Ice skating rink in New Jersey, US

Ice World, often referred to as Ice World Arena or Totowa Ice World, was an American sporting venue located in Totowa, New Jersey. The arena was located on New Jersey Route 62 at an interchange with U.S. Route 46. It opened in 1977.

==Function==
===Ice skating and hockey===
As its name implied, Ice World was principally an ice-skating rink that was also used for other functions. It had two regulation-size hockey rinks. The main rink had an open seating area and a glassed-in executive suite for watching the venue. General skating sessions for the public, and youth and adult hockey practices and games were regularly scheduled. It was the home for the New Jersey Rockets youth and semi-professional ice hockey club.

===Hockey training facility===
When the New Jersey Devils came over from Colorado in 1982, they chose Ice World as their practice facility. They stayed there until 1986, when the team signed a contract to utilize South Mountain Arena in West Orange for that purpose.

===Boxing===
Ice World also saw heavy use as a facility for professional boxing. At the time, trainer Lou Duva's son Dan was operating Main Events, a promotional company, out of Totowa and since Ice World had a seating capacity of 3,000 people, he began promoting shows there in 1978. Over thirty cards promoted by Dan Duva took place inside Ice World, with more than a few of them taking place before a nationwide television audience on ABC.

===Professional wrestling===
Another major New York area promoter, Vincent J. McMahon, also utilized Ice World to bring his World Wide Wrestling Federation wrestlers to the local fans.
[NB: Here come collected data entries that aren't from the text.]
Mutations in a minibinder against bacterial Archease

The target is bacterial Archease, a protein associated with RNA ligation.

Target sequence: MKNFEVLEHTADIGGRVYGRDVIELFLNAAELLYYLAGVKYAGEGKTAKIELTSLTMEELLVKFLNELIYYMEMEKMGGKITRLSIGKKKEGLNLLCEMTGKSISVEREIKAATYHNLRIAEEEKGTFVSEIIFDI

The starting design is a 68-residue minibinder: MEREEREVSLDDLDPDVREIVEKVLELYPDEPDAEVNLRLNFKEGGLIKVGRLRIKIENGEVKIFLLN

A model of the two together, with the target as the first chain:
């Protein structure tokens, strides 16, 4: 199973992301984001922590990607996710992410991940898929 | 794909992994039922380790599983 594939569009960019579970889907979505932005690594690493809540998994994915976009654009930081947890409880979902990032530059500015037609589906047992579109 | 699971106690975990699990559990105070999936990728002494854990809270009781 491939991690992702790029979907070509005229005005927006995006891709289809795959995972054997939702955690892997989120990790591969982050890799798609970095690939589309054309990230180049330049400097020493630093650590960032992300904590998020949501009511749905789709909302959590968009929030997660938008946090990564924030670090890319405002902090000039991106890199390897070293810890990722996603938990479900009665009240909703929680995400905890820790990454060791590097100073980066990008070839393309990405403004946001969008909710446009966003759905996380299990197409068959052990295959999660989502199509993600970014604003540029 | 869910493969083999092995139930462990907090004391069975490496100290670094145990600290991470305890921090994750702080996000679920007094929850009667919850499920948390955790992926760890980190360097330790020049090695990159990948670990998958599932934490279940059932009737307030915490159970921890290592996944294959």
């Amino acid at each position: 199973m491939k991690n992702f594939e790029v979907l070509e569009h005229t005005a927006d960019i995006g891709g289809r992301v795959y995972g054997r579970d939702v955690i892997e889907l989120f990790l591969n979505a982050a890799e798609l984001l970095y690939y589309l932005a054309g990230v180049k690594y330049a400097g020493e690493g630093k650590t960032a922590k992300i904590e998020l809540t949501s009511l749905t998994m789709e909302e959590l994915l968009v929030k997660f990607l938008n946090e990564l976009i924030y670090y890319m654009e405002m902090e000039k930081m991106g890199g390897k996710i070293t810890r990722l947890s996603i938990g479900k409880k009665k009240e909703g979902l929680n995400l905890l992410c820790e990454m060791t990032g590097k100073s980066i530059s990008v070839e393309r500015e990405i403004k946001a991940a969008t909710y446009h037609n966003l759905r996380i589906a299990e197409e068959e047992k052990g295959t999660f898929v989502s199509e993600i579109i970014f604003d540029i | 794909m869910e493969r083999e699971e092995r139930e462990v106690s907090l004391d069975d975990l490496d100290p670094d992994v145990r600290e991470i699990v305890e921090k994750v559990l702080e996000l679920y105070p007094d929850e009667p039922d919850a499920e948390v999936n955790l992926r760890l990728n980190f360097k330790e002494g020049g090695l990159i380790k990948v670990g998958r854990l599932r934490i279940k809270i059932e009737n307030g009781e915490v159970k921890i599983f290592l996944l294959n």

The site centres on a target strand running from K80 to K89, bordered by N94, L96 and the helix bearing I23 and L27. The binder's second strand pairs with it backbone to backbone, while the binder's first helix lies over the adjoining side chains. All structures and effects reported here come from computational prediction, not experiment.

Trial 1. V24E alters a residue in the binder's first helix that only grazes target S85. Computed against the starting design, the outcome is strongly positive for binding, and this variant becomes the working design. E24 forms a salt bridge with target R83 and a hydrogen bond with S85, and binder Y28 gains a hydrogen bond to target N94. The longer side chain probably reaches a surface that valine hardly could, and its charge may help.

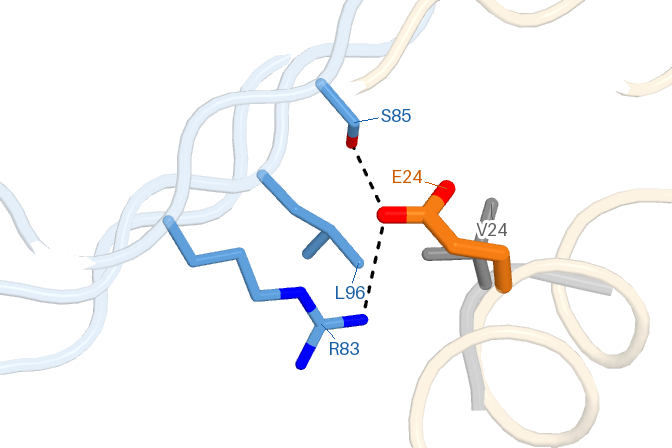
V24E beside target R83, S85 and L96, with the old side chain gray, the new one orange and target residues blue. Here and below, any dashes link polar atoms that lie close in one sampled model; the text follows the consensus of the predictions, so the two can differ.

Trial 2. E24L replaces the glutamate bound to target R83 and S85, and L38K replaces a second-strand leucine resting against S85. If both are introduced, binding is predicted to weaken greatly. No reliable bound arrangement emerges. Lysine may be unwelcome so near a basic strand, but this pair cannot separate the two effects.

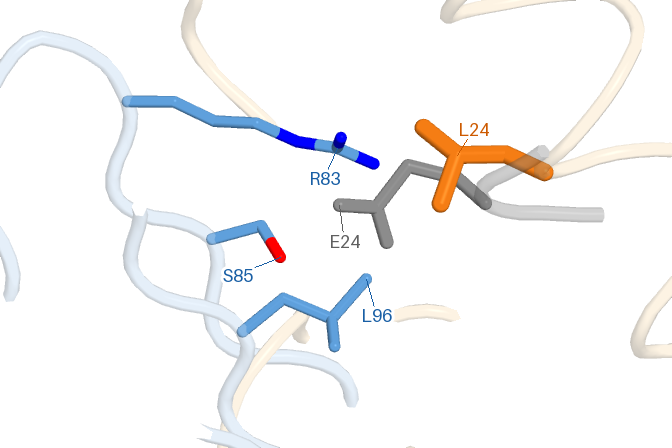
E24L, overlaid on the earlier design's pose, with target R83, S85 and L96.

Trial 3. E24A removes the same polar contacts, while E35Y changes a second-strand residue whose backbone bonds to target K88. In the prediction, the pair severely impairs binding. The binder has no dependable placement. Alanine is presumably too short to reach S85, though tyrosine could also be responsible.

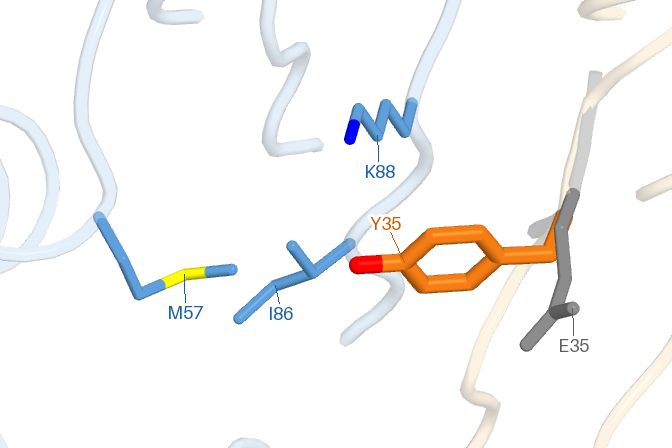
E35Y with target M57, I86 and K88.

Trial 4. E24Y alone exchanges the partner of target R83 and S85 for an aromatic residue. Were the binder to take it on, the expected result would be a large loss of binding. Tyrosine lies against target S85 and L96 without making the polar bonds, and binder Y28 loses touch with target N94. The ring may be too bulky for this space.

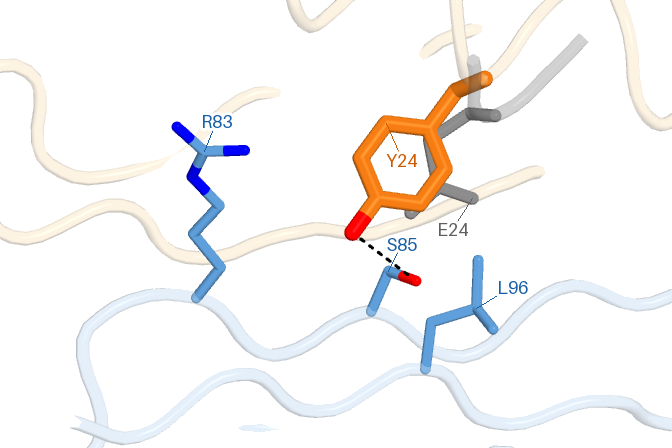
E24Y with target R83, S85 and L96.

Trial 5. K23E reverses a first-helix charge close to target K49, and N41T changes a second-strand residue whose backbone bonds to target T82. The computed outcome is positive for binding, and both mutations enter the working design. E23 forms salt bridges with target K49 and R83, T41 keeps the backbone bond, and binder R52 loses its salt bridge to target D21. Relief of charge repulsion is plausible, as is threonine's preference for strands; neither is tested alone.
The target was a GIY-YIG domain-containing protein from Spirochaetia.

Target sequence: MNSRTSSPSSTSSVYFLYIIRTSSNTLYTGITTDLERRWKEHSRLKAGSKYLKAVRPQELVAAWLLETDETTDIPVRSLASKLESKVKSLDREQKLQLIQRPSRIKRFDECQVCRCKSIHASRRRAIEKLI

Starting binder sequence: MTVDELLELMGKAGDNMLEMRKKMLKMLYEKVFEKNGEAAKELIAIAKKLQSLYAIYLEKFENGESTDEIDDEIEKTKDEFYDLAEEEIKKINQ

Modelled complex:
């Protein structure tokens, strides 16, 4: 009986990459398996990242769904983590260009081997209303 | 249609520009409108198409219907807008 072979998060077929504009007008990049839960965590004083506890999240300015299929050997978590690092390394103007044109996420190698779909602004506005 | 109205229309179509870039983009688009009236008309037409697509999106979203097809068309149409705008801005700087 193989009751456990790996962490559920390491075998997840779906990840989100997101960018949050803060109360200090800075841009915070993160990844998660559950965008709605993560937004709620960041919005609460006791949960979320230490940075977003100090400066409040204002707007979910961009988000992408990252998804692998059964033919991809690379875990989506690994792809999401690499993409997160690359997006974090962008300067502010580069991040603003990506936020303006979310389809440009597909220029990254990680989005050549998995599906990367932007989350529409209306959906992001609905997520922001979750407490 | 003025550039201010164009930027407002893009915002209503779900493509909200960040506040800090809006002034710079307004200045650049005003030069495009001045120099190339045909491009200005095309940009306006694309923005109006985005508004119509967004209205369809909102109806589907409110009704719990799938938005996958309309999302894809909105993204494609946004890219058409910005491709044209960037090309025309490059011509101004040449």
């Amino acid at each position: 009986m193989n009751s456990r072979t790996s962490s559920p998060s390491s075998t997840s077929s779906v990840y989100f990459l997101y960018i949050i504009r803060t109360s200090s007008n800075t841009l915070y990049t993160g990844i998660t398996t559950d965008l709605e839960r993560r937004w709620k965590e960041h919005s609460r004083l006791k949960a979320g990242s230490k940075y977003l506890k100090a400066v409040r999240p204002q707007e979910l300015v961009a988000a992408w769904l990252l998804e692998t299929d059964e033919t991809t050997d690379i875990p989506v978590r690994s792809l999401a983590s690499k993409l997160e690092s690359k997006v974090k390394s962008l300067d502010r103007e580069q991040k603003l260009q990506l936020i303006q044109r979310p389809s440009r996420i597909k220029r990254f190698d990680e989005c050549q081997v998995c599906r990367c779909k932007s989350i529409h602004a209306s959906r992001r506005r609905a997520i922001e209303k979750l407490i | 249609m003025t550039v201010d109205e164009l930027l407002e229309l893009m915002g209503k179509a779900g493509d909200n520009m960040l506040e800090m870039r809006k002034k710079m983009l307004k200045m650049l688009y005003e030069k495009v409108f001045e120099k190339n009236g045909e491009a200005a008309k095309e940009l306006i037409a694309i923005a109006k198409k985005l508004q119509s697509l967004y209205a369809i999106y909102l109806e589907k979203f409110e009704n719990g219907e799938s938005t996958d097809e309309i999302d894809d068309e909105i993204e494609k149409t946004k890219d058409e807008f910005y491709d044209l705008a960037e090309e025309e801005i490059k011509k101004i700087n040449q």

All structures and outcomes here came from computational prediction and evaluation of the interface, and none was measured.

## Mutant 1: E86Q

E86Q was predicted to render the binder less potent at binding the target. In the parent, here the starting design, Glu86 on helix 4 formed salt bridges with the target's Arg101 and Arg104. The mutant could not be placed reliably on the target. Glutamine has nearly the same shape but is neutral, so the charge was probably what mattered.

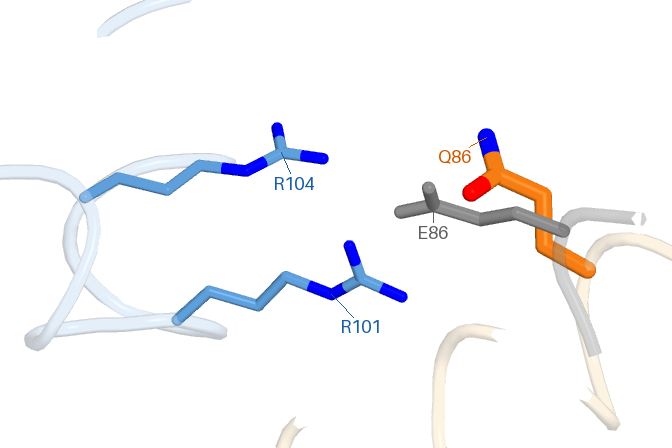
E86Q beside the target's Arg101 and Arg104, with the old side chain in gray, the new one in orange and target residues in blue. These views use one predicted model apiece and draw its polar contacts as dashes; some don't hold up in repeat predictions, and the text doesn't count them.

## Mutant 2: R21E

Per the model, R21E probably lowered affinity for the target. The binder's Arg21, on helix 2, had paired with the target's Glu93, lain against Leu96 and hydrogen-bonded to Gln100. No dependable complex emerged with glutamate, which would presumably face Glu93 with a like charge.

The first such show happened in 1978, with Bob Backlund facing Spiros Arion in the main event. The company, which eventually became known as the World Wrestling Federation, would promote shows at Ice World until 1981.

==Demise==
Eventually Main Events stopped promoting boxing events at Ice World, and the loss of the Devils to South Mountain Arena also hurt the revenue stream. The arena would close before the decade was out.

Shortly after Ice World closed its doors for good, the building was leased by Supermarkets General Corporation, which decided to convert the facility into retail space and reopened it as a Rickel Home Center. The store remained open through 1997, when it and the rest of the Rickel chain was liquidated after a bankruptcy filing.

After Rickel closed, the former Ice World became home to two clothing stores. The first was a concept store devised by off-price retailer Filene's Basement called Aisle 3, which opened in 1999 and was notable for only doing business on weekends while the rest of the week was spent stocking the store with merchandise. The idea failed and in 2000, Value City bought Filene's Basement and liquidated all of the stores.

After Aisle 3 went out of business, the former Ice World reopened as a Forman Mills warehouse store. It remained in that location until May of 2025, when the store's lease was cancelled.

Today, the former Ice World is now currently a K1 Speed center.